Below this line are records; transcribe exactly the lines between the one holding "Y58H beside target" and the one holding "L56V with target K143, Q146 and F147.", inclusive, and omit the pictures.

Source records:

________________

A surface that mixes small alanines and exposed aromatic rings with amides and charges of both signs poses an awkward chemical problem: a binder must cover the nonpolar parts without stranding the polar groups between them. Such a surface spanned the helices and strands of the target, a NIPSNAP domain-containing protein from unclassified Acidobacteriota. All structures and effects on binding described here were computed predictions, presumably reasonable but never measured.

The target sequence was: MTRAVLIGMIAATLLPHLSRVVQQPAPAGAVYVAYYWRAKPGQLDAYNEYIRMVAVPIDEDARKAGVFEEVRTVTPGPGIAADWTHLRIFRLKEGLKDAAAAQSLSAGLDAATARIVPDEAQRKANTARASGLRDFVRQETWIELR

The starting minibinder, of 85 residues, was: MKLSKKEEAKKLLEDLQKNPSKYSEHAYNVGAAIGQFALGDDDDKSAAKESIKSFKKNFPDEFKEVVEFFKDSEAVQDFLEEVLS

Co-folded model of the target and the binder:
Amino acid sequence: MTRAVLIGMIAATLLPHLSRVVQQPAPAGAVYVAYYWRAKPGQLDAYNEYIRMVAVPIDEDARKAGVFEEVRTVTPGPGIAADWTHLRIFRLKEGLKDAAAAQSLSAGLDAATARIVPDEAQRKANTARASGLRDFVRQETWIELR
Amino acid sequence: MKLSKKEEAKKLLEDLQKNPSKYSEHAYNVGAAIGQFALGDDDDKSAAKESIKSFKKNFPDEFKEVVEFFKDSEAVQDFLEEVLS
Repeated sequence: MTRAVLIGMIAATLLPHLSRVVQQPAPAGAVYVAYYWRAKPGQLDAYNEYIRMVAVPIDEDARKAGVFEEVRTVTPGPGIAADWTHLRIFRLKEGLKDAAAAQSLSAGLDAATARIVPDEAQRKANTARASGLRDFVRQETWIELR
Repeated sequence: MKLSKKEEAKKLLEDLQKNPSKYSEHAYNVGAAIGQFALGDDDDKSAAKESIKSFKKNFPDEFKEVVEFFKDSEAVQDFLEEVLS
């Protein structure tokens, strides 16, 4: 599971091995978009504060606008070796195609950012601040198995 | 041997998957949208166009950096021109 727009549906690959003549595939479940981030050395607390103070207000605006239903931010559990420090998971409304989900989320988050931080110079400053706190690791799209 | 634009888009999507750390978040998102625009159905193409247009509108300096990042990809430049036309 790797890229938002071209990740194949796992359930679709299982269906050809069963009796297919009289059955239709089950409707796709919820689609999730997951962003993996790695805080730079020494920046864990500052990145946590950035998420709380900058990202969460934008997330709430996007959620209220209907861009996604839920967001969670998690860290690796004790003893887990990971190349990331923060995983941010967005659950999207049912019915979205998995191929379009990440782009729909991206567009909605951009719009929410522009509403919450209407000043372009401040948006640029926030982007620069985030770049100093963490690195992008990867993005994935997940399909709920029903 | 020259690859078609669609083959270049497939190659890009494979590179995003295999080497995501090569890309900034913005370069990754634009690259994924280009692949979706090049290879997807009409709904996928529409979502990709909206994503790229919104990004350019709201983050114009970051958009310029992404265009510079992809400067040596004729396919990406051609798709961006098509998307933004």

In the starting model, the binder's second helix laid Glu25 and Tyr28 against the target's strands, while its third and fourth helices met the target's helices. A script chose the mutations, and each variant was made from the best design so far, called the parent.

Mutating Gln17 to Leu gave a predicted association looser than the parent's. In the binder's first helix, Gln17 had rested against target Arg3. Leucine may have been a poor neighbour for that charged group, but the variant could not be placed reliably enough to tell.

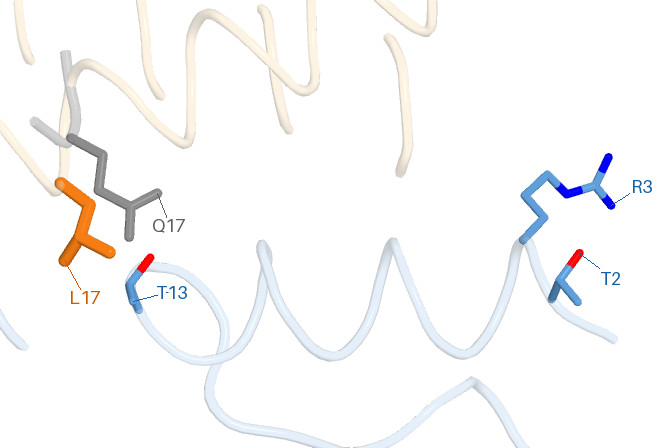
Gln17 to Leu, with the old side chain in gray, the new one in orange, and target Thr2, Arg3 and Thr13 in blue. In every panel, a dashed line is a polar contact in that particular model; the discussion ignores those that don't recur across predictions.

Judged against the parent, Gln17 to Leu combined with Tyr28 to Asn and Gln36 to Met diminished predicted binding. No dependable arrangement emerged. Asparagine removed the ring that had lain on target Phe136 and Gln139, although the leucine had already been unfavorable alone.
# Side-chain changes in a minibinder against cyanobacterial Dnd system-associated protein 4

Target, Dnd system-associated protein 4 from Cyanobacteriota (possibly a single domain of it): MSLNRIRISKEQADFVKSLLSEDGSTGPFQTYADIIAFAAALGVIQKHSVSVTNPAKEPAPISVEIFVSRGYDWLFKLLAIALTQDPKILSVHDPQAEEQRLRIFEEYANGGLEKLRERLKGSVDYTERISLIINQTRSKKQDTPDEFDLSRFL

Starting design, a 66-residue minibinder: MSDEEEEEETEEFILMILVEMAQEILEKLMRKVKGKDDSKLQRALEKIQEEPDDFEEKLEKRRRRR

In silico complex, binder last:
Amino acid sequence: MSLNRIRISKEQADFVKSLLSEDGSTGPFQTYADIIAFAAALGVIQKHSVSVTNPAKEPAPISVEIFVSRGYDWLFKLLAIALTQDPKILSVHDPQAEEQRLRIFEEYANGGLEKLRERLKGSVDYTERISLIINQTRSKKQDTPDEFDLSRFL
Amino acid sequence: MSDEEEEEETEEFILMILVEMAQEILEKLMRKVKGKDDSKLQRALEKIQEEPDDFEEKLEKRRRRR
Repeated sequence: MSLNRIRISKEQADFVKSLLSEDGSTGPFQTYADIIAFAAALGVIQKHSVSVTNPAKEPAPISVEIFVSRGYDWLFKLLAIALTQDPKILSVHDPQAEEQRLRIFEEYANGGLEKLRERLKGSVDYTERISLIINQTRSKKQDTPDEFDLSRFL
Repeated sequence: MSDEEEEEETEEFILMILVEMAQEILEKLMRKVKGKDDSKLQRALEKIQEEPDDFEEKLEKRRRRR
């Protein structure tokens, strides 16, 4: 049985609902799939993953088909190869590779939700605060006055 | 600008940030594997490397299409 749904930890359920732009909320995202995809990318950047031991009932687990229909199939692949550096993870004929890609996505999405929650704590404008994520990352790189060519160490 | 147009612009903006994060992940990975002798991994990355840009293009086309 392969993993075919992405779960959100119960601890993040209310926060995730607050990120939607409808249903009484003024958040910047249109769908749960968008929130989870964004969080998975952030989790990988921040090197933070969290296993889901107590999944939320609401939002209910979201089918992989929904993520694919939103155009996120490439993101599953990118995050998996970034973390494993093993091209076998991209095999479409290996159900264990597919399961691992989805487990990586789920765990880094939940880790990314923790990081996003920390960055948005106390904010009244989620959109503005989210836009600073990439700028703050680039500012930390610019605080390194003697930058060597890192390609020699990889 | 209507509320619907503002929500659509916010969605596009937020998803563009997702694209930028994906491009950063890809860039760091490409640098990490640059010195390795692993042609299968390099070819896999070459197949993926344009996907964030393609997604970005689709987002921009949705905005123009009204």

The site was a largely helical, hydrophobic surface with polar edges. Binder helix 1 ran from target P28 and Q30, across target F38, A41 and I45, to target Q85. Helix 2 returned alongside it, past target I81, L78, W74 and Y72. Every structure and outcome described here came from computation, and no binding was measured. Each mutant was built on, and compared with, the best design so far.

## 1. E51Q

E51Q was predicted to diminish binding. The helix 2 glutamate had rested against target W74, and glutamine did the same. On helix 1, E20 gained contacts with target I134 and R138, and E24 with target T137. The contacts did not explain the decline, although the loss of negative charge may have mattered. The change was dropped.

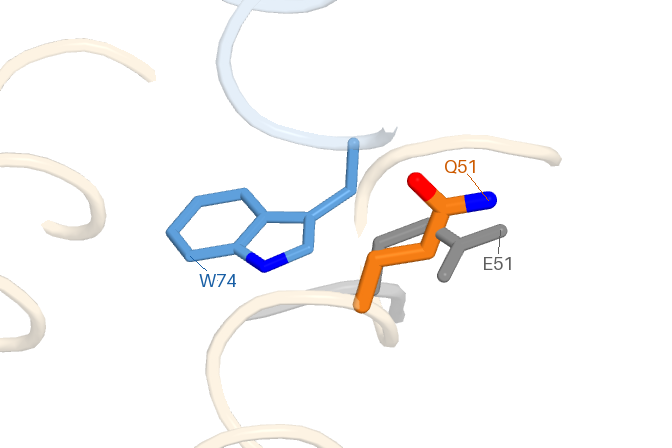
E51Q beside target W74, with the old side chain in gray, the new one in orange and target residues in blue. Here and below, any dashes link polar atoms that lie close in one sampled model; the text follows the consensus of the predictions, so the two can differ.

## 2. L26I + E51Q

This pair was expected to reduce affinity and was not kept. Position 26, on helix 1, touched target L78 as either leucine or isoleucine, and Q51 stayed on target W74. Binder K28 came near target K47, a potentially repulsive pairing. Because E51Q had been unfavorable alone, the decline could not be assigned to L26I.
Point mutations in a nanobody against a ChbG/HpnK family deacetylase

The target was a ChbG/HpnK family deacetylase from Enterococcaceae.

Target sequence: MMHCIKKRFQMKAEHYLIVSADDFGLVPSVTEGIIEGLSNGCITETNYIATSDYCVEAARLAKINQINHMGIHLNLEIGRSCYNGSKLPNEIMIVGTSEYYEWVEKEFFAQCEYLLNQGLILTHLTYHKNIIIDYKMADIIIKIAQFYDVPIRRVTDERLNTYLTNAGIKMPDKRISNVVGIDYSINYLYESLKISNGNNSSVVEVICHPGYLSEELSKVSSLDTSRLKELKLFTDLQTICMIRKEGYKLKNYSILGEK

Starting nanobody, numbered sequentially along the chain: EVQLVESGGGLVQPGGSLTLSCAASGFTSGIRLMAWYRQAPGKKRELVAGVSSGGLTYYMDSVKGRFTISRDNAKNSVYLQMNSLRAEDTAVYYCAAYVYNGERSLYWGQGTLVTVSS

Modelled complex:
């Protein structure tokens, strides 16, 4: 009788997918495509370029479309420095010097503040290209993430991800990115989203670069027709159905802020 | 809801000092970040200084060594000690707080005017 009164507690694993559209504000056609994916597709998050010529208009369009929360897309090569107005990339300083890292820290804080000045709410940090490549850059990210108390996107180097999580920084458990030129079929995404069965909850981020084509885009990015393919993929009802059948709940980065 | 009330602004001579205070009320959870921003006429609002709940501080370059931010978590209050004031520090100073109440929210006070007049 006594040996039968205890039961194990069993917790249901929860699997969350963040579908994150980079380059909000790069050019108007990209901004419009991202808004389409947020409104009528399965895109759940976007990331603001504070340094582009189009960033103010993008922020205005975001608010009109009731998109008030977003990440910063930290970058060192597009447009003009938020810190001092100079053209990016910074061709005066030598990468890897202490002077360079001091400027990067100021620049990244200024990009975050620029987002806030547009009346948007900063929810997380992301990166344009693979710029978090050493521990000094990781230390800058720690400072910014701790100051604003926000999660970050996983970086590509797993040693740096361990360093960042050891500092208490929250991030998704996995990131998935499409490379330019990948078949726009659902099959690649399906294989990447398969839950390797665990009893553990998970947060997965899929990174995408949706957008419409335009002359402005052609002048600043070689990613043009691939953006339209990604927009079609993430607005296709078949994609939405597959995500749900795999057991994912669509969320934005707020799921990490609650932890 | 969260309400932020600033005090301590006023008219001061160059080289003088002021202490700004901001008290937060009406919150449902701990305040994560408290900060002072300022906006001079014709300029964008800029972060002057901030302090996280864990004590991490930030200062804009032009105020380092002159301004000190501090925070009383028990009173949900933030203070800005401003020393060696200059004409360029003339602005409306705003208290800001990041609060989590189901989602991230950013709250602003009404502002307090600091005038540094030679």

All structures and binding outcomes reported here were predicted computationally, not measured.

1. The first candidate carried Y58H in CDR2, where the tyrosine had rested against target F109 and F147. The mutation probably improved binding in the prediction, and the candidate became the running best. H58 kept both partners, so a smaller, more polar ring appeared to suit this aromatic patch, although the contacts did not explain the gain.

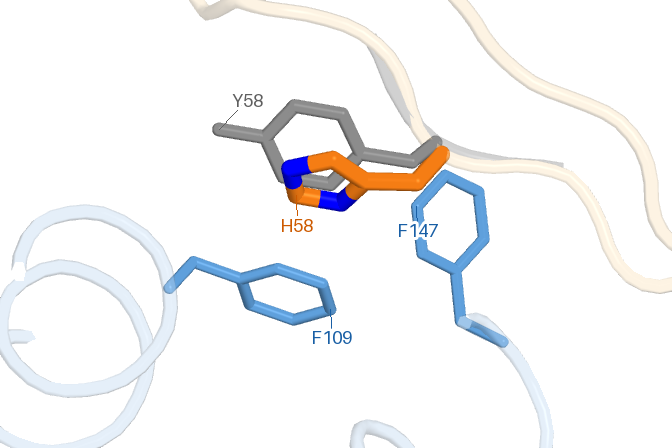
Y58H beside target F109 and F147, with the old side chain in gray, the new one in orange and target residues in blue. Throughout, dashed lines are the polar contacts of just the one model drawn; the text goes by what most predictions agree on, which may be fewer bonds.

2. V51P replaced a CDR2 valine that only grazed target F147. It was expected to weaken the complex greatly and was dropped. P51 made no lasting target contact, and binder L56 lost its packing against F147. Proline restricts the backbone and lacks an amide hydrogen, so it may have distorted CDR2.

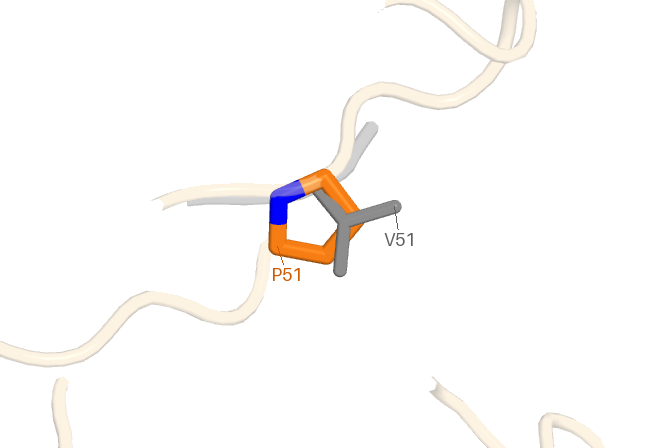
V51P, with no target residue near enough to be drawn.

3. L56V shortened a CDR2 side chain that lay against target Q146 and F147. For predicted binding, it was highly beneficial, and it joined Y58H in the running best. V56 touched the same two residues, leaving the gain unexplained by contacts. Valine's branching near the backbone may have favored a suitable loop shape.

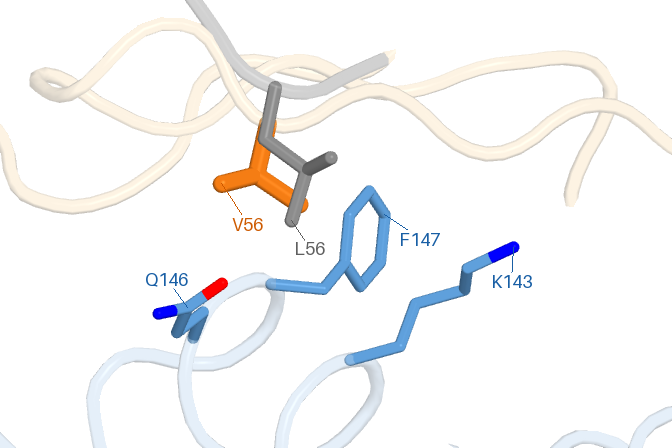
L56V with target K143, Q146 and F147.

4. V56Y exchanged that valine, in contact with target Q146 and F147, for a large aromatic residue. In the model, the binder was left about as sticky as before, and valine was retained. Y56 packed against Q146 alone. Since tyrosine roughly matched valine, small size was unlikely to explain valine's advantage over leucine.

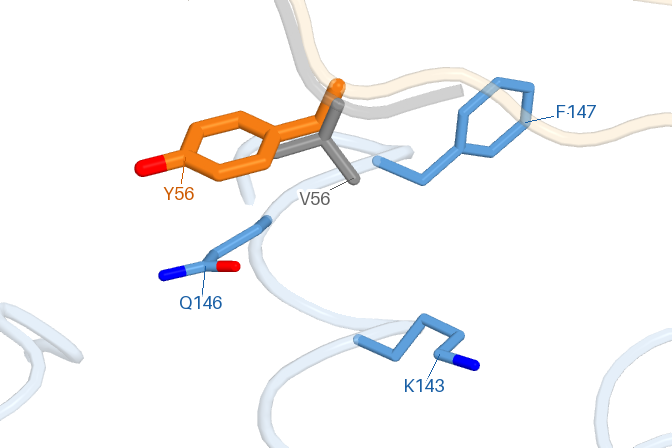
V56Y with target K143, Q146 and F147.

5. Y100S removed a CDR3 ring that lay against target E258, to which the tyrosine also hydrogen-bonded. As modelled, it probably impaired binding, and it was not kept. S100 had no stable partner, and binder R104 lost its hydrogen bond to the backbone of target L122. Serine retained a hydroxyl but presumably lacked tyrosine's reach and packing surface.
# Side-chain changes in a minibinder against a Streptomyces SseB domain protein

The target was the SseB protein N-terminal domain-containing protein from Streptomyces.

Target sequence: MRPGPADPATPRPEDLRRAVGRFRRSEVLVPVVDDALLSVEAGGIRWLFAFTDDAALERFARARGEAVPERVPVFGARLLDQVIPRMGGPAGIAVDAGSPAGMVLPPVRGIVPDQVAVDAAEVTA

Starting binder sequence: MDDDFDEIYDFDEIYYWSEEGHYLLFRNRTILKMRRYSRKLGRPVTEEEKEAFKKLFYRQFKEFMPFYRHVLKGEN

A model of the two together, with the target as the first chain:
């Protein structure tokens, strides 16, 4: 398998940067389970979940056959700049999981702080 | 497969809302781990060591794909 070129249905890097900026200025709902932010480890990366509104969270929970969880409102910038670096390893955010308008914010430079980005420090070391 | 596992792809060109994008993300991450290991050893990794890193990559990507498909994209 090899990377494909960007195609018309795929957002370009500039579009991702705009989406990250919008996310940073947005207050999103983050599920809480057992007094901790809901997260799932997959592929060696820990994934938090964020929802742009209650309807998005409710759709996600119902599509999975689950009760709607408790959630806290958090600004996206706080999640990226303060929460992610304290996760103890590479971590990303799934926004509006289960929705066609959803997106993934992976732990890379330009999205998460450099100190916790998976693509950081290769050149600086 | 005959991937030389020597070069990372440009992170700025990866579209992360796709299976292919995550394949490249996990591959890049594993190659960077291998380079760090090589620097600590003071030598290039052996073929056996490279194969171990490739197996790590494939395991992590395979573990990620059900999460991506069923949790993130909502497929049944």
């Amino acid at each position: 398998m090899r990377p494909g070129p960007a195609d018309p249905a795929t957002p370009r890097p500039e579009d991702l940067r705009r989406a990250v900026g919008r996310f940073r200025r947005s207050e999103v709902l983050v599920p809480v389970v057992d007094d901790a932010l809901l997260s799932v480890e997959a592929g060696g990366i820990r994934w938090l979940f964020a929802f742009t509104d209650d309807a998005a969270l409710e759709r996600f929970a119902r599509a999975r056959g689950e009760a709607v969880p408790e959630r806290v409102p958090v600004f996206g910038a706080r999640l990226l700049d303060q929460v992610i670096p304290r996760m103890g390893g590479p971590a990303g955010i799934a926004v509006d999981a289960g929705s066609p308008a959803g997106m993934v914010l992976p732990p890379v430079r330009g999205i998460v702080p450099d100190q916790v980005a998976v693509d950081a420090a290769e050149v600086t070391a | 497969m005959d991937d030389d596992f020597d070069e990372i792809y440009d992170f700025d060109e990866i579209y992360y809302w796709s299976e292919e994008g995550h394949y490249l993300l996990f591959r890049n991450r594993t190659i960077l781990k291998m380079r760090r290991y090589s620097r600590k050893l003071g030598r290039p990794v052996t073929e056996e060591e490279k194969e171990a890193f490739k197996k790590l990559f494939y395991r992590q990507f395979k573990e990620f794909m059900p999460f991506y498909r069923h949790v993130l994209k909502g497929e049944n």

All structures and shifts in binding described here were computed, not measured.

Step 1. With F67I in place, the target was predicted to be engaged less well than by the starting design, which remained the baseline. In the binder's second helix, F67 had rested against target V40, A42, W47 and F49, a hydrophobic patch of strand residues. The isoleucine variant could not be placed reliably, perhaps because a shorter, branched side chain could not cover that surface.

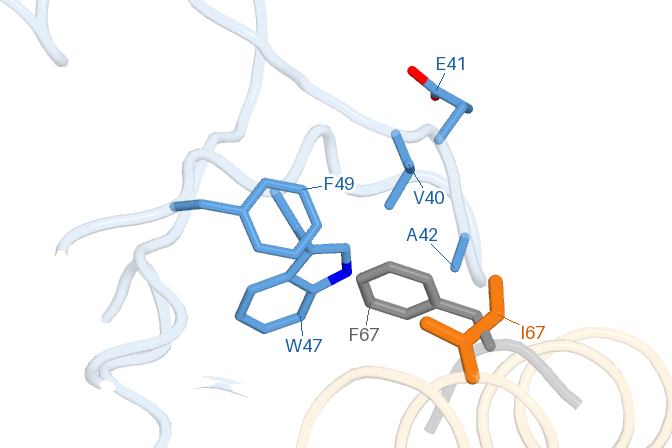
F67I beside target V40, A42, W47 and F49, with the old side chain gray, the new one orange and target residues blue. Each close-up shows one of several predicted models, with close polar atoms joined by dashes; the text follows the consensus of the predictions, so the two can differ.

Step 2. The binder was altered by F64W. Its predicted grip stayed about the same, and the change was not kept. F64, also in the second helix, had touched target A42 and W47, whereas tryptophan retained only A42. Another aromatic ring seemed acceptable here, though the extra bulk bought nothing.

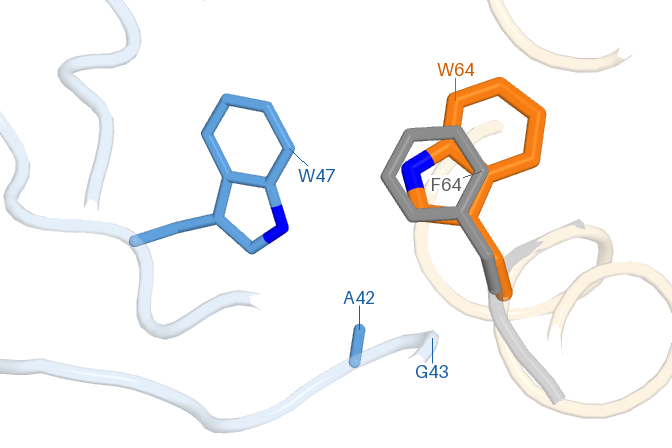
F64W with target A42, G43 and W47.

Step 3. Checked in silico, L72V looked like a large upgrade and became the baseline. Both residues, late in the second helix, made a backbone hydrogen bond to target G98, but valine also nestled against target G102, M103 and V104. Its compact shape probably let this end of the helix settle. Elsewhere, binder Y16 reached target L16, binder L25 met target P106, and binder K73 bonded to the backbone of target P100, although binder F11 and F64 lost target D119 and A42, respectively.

________________

Solution to the exercise:
Y58H beside target F109 and F147, with the old side chain in gray, the new one in orange and target residues in blue. Throughout, dashed lines are the polar contacts of just the one model drawn; the text goes by what most predictions agree on, which may be fewer bonds.

2. V51P replaced a CDR2 valine that only grazed target F147. It was expected to weaken the complex greatly and was dropped. P51 made no lasting target contact, and binder L56 lost its packing against F147. Proline restricts the backbone and lacks an amide hydrogen, so it may have distorted CDR2.

V51P, with no target residue near enough to be drawn.

3. L56V shortened a CDR2 side chain that lay against target Q146 and F147. For predicted binding, it was highly beneficial, and it joined Y58H in the running best. V56 touched the same two residues, leaving the gain unexplained by contacts. Valine's branching near the backbone may have favored a suitable loop shape.

L56V with target K143, Q146 and F147.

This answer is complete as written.